Please reproduce exactly, and only, the line containing "## Step 7: Q33L + L52F + V98S + F109T" and every line after it to the end of the records below, leaving out all pictures.

═════ Supplied records

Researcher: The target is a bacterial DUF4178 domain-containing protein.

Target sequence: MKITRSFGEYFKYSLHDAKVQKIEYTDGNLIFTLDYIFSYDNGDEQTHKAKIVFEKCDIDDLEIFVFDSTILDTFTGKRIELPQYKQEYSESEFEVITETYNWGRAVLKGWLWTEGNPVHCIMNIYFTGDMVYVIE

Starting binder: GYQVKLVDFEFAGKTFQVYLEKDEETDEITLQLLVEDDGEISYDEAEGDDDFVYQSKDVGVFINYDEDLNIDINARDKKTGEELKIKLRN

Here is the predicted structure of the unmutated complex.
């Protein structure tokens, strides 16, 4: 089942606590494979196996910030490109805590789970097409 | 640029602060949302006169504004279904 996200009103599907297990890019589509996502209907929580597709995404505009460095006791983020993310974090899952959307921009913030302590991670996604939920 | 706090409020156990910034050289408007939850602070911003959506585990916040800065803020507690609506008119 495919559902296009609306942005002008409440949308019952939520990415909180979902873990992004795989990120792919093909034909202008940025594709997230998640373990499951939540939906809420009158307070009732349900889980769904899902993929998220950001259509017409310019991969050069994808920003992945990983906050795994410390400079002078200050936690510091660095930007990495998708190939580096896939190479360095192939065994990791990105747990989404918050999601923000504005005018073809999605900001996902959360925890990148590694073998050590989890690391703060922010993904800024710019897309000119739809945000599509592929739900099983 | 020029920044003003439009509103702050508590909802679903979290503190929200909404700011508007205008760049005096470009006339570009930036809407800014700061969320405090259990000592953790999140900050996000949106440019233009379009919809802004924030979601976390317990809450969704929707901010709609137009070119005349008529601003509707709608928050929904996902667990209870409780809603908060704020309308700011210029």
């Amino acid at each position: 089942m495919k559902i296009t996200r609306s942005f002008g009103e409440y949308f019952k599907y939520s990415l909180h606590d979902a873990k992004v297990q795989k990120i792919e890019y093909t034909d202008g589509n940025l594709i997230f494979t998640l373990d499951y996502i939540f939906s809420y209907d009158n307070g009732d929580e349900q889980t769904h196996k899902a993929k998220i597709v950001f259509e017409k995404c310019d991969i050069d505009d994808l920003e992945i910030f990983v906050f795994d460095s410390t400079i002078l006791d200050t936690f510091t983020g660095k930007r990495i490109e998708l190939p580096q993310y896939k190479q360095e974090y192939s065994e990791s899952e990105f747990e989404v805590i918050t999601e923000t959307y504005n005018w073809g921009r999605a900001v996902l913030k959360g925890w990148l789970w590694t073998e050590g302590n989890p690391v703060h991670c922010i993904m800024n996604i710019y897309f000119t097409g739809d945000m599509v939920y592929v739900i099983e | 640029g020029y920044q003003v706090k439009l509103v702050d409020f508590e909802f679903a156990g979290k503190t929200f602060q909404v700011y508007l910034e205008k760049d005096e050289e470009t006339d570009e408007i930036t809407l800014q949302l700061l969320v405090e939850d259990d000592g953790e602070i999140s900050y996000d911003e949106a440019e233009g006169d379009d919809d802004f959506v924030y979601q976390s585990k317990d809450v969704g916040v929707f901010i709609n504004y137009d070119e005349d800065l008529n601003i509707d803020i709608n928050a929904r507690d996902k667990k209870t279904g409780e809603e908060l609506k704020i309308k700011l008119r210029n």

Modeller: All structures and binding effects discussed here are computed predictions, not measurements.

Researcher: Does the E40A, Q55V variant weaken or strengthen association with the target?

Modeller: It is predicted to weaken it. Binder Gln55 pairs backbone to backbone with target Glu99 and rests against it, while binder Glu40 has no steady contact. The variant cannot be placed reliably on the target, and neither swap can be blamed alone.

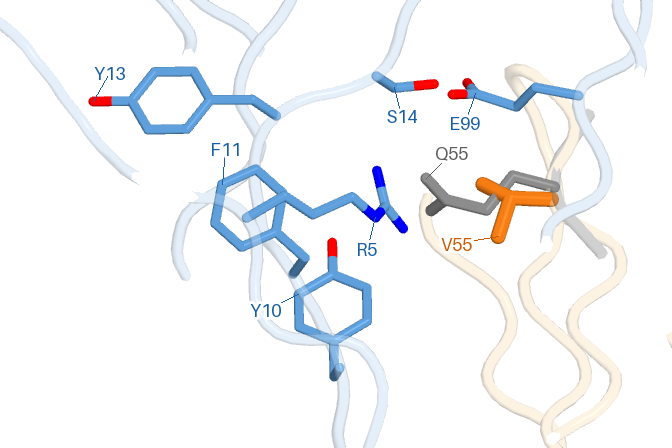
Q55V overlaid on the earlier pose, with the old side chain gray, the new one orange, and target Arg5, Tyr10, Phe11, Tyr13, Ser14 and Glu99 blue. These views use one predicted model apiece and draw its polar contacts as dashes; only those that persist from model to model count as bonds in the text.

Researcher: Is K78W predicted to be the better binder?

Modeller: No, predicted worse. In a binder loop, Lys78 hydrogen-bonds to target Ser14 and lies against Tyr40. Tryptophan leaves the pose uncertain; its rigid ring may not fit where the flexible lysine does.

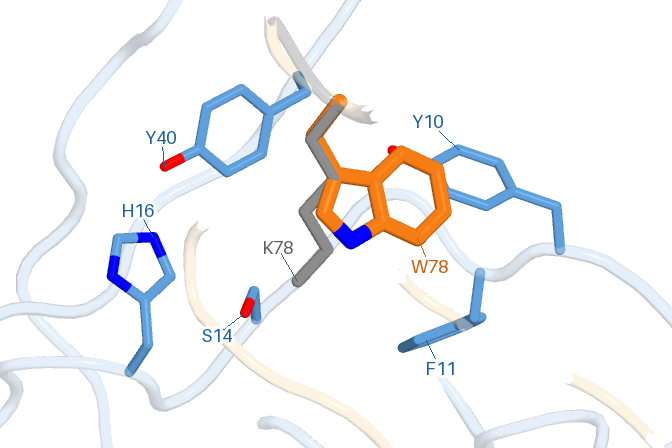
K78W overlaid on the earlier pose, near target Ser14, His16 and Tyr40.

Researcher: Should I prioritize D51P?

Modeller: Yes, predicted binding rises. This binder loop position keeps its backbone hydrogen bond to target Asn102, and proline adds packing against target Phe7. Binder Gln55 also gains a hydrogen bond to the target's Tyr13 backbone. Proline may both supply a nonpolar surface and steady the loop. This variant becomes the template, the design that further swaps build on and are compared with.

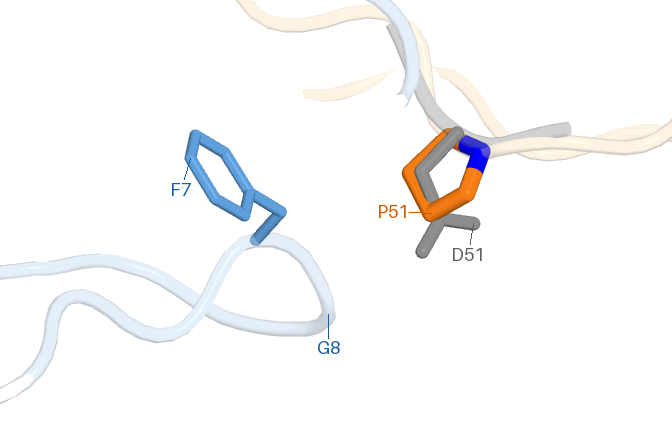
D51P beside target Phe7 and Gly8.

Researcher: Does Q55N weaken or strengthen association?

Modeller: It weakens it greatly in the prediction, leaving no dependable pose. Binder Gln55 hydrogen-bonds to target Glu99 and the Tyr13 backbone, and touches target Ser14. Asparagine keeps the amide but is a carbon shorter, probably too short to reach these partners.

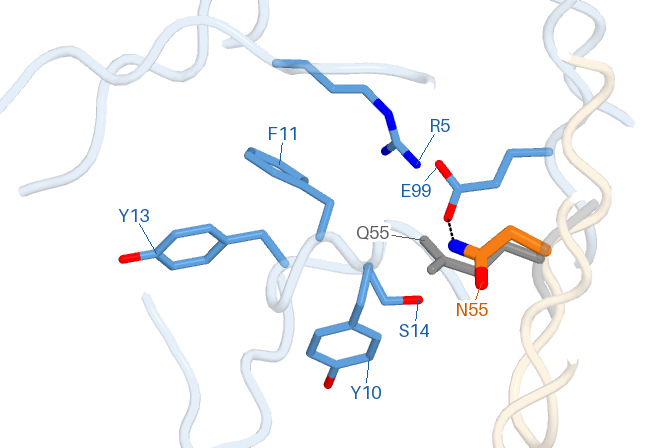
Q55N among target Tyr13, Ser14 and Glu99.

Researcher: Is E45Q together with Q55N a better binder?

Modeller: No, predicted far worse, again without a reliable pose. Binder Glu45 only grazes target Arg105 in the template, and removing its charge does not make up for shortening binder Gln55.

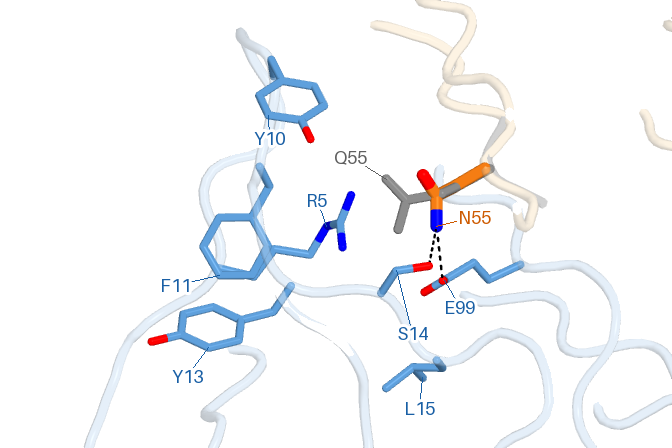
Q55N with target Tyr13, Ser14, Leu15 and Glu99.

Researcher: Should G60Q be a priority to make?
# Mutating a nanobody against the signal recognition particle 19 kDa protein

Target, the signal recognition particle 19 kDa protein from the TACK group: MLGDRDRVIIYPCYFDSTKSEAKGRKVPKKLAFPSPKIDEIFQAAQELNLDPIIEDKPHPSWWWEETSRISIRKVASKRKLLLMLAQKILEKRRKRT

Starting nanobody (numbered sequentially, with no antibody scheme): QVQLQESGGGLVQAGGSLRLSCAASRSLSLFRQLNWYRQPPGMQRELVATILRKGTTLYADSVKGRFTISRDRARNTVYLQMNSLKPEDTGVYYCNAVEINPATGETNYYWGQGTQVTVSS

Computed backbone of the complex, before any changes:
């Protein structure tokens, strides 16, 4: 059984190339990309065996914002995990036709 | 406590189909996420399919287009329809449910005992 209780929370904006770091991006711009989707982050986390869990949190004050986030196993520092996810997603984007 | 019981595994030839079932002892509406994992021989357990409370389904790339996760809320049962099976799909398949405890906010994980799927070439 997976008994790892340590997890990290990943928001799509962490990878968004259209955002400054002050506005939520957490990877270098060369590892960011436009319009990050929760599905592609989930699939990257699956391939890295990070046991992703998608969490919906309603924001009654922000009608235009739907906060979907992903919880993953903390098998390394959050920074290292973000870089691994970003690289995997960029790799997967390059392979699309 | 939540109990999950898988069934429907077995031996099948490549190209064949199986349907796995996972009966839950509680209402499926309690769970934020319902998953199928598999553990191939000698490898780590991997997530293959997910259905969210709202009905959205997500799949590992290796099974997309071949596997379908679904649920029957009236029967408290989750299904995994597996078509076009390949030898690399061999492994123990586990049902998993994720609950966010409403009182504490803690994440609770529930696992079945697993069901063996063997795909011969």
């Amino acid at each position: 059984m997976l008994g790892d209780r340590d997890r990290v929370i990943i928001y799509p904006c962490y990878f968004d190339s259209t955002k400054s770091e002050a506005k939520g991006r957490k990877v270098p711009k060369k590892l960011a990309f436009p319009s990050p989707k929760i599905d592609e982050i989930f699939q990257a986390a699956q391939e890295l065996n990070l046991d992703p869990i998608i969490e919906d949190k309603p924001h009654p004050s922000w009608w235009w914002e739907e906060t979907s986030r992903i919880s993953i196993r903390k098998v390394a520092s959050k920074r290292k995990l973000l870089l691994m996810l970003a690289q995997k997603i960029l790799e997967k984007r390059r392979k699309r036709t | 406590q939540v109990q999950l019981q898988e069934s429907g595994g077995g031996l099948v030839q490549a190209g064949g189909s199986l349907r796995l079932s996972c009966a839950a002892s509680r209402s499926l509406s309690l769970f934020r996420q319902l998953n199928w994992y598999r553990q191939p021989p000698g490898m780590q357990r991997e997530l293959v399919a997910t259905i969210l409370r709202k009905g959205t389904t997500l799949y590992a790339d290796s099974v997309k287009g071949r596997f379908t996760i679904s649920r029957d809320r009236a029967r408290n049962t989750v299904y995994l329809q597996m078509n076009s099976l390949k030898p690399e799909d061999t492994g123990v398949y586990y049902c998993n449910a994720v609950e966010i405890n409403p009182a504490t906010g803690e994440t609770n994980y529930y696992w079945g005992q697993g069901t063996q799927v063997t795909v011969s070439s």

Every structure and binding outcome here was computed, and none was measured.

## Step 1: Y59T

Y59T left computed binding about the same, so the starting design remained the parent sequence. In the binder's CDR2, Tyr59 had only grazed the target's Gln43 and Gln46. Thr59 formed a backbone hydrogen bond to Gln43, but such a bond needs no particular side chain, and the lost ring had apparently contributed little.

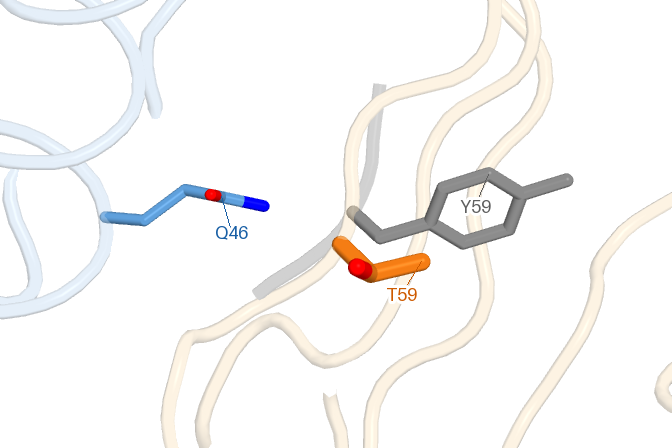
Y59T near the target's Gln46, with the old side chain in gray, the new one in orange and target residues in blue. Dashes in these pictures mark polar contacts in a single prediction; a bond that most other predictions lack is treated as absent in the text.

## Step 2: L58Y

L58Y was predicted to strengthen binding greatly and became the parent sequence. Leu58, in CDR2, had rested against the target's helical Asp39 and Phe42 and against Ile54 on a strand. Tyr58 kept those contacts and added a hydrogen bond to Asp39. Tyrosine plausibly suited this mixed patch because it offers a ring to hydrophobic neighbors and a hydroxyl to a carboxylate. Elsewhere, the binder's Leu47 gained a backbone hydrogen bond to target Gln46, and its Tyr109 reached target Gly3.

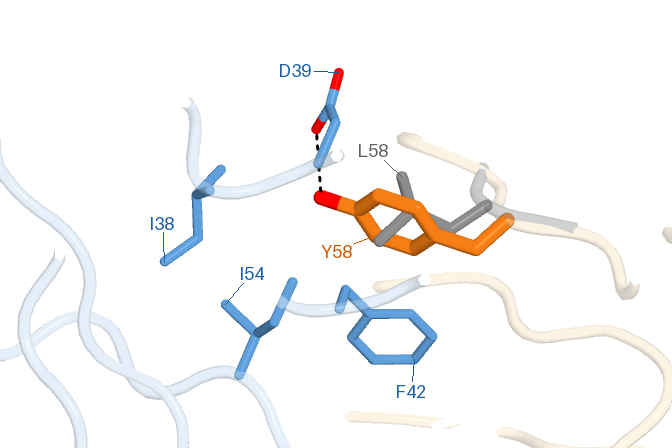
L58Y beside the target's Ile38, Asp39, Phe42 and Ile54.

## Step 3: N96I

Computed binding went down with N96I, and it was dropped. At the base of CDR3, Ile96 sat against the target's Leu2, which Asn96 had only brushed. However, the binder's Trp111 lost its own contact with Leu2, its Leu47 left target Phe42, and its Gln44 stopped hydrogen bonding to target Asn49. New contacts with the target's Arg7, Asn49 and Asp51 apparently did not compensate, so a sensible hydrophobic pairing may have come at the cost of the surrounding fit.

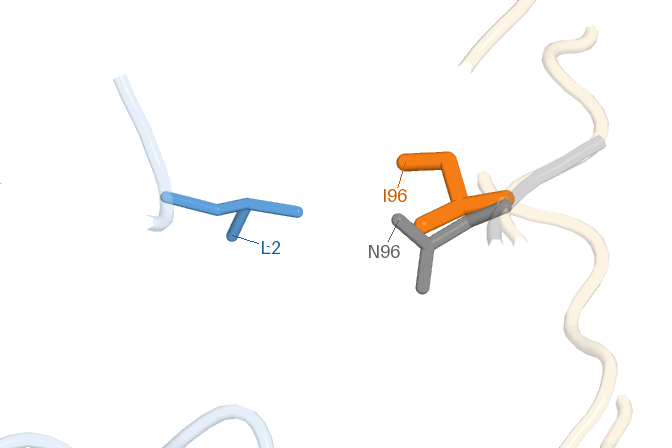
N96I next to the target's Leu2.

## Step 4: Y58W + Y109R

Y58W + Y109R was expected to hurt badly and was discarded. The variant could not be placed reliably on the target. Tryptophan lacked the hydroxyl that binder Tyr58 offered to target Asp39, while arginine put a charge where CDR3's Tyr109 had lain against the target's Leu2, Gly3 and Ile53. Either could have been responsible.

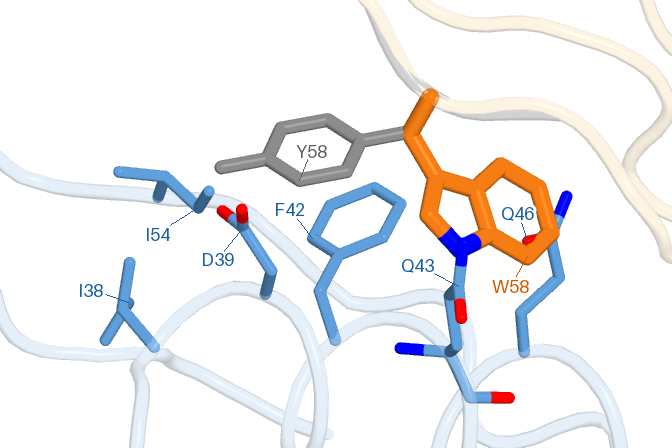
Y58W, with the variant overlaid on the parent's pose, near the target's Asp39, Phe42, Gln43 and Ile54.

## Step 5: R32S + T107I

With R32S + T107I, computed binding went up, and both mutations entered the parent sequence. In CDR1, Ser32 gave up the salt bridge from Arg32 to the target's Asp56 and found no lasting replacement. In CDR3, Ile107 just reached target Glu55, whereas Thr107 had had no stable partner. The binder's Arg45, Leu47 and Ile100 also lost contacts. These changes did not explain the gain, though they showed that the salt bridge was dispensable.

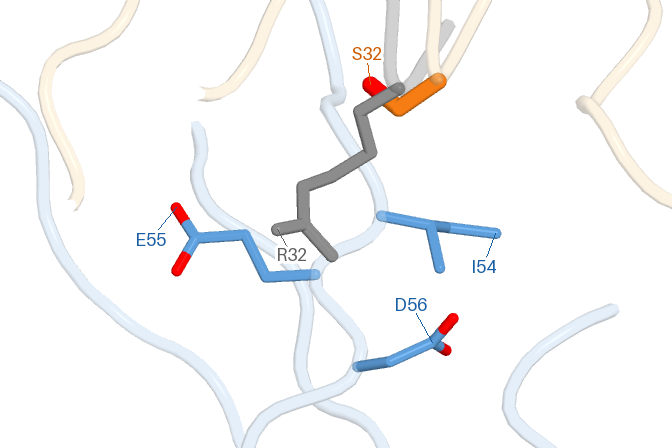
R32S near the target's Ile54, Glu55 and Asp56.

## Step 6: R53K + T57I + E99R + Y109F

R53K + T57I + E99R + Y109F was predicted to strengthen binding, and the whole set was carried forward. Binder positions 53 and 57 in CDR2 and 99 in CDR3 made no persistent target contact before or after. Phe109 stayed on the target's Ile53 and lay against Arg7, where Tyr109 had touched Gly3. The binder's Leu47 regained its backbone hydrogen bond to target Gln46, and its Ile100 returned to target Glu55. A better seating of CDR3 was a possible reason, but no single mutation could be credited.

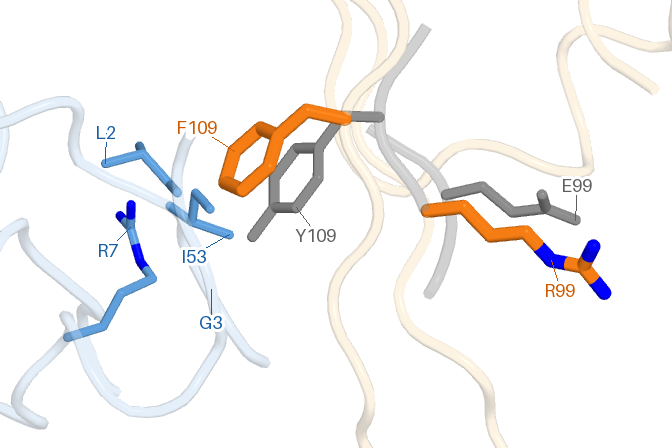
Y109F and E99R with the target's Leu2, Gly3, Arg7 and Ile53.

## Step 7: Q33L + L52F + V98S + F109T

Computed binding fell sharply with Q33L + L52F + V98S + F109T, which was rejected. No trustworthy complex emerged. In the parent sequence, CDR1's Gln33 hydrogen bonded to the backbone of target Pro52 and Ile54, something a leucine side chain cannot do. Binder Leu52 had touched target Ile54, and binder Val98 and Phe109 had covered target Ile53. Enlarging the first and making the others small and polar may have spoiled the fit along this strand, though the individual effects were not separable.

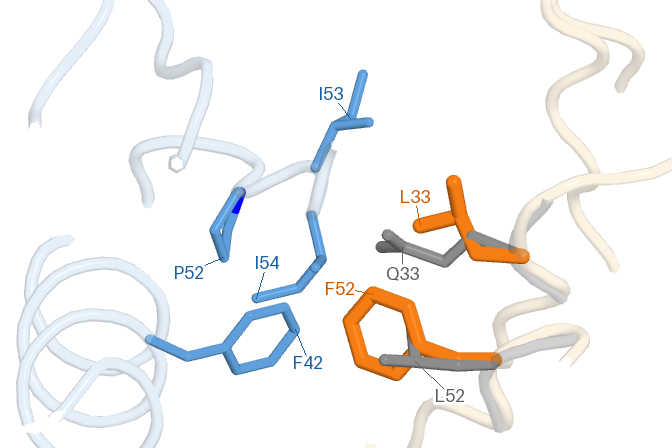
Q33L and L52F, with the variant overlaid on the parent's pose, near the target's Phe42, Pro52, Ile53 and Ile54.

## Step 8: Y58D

══════════

◆ **Expected answer**:
## Step 7: Q33L + L52F + V98S + F109T

Computed binding fell sharply with Q33L + L52F + V98S + F109T, which was rejected. No trustworthy complex emerged. In the parent sequence, CDR1's Gln33 hydrogen bonded to the backbone of target Pro52 and Ile54, something a leucine side chain cannot do. Binder Leu52 had touched target Ile54, and binder Val98 and Phe109 had covered target Ile53. Enlarging the first and making the others small and polar may have spoiled the fit along this strand, though the individual effects were not separable.

Q33L and L52F, with the variant overlaid on the parent's pose, near the target's Phe42, Pro52, Ile53 and Ile54.

## Step 8: Y58D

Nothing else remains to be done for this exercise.